- Genre: Political cabaret
- Presented by: Dieter Hildebrandt
- Country of origin: Germany
- Original language: German
- No. of episodes: 66

Original release
- Network: ZDF
- Release: 26 August 1973 – 22 November 1979

Related
- Neues aus der Anstalt (2007)

= Notizen aus der Provinz =

German political cabaret TV program

Notizen aus der Provinz (German for "News From the Province") is a political cabaret program that was hosted by Dieter Hildebrandt and broadcast by ZDF from 1973 to 1979. After its cancellation, it would be the last such program on the channel until Neues aus der Anstalt premiered in January 2007.

==About the show==

===History===
Notizen aus der Provinz was the second attempt to establish a political cabaret show in German television after the Norddeutscher Rundfunk (NDR) had tried out a similar concept, Hallo Nachbarn! (based on the BBC show That Was the Week That Was), in 1963. Hildebrandt had previously worked on Rückblende for the NDR in which he featured in the persona of a politics-analysing roofer.

===Conception===
The program was created as a satirical news magazine and as such did not feature an intricate studio decoration. Instead, Hildebrandt — feigning provincial innocence — would sit on a desk and comment on recent events from a satirical perspective, combined with 3 to 5 minute long clips about the subjects.

===Reception===
The show proved soon to be popular with the audience, receiving an audience rating between 30% and 45%.

==Controversy==
Like Hildebrandt's later program, Scheibenwischer, the Notizen were frequently attacked by conservative politicians, most notably by those of the Christian Social Union of Bavaria (CSU) and the Christian Democratic Union which served only to increase its popularity.

ZDF stopped production and broadcasting of two episodes as their content was deemed too controversial by the channel's authorities:
- In 1975, parts of an episode concerning abortion were censored and not broadcast. The censored parts contained the introduction of a fictional new law that would make sterilisation mandatory based on the number of the Personalausweis of men affected. Hildebrandt was awarded the Adolf-Grimme-Preis in 1976 for those parts.
- The 45th episode, due to be broadcast on 27 October 1977 and to deal with the topic of terrorism and the German Autumn, was cancelled. According to ZDF, the decision not to produce the episode was made by the editorial staff of the program while Hildebrandt commented in his autobiography Was bleibt mir anders übrig that the channel's management had deemed terrorism a taboo topic for satire and unsuitable for coverage in the program.
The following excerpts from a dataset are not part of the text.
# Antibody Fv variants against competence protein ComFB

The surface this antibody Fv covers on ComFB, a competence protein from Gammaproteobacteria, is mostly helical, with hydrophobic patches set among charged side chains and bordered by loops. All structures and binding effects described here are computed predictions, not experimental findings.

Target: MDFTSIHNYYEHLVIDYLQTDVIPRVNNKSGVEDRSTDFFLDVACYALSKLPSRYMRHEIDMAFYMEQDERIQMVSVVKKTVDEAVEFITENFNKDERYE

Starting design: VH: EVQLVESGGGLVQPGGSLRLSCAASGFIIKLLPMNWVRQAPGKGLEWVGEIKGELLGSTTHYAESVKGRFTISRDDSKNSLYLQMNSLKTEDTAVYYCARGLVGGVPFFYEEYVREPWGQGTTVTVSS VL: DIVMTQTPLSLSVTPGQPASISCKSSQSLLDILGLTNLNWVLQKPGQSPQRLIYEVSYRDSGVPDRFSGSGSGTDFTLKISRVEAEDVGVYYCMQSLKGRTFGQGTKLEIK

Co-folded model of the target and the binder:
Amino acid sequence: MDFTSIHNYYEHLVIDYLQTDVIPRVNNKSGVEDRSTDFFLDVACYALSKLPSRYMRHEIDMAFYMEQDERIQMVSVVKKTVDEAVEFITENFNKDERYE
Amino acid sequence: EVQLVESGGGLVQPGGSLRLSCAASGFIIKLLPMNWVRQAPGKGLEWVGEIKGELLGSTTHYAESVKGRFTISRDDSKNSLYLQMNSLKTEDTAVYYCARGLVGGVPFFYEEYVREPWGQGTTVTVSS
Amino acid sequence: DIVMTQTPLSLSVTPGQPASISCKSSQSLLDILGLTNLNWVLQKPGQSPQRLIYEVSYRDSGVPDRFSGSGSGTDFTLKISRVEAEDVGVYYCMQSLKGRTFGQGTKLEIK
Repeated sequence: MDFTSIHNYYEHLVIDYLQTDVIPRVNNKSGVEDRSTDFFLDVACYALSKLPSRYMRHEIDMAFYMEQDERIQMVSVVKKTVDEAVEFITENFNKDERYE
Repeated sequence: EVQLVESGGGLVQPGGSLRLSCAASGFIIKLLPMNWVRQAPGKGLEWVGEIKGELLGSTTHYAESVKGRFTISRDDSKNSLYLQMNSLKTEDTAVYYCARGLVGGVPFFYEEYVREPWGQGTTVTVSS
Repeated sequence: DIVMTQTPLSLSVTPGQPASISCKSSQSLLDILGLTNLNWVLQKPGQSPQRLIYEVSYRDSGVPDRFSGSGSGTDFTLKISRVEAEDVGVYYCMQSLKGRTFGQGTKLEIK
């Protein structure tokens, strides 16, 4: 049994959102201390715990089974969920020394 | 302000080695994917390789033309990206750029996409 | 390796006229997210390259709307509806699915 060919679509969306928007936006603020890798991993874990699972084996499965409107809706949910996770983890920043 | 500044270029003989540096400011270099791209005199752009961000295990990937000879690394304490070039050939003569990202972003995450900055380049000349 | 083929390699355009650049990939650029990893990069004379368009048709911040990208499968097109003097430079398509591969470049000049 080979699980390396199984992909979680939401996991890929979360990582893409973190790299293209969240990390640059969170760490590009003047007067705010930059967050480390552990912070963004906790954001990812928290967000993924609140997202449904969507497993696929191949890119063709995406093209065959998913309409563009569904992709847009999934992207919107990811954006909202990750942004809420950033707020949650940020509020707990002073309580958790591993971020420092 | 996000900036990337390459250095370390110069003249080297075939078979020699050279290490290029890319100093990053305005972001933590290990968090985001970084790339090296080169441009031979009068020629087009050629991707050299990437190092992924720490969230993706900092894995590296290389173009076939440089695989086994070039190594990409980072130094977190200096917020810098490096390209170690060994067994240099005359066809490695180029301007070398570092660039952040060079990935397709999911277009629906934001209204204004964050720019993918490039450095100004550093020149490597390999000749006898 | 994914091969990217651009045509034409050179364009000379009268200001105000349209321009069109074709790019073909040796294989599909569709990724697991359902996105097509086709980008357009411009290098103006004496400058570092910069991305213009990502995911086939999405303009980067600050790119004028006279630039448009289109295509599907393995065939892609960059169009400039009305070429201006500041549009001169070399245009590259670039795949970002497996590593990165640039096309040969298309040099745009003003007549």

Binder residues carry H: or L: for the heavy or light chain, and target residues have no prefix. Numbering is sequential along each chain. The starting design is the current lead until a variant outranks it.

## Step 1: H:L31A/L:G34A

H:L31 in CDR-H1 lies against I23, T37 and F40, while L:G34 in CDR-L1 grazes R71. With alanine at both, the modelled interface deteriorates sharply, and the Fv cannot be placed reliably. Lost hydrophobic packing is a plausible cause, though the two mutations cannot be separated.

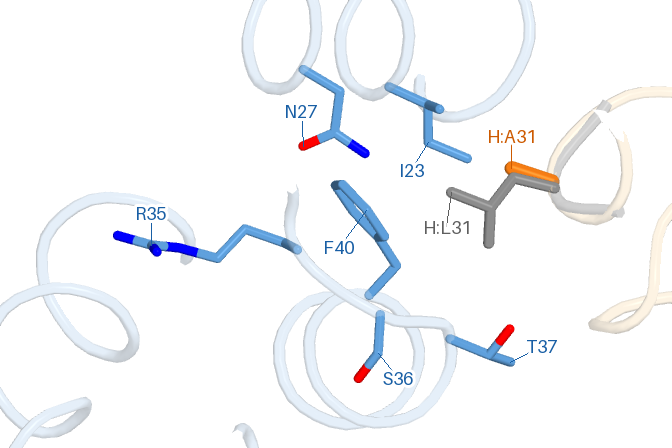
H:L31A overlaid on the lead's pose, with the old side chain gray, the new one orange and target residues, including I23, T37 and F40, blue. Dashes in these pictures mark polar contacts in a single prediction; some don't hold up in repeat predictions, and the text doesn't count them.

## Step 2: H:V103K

==Indefinitely on hiatus==
In 1979, the ZDF chief of programming, Dieter Stolte, urged for the program to be put on hold. Officially this was declared as a "creative break" although Hildebrandt and others surmised that Stolte wanted to avoid the show influencing the 1980 federal elections. In the same year, ZDF stopped the collaboration with Hildebrandt who was considered "politically biased". Hildebrandt's persona as the innocent commentator from the province proved to be easily identifiable by the public and as such, identification with his satirical opinions about politicians was deemed very likely.

Officially the program is still on hiatus, with "Jahr des Kindes" being the last episode aired on 22 November 1979.

==Legacy==
After the effective cancellation of the Notizen, Hildebrandt switched to the Sender Freies Berlin (SFB) where he founded the Scheibenwischer as a similar program that ran until 2009. ZDF would ban political cabaret from its programming until January 2007, when it was decided to broadcast a new cabaret program, Neues aus der Anstalt.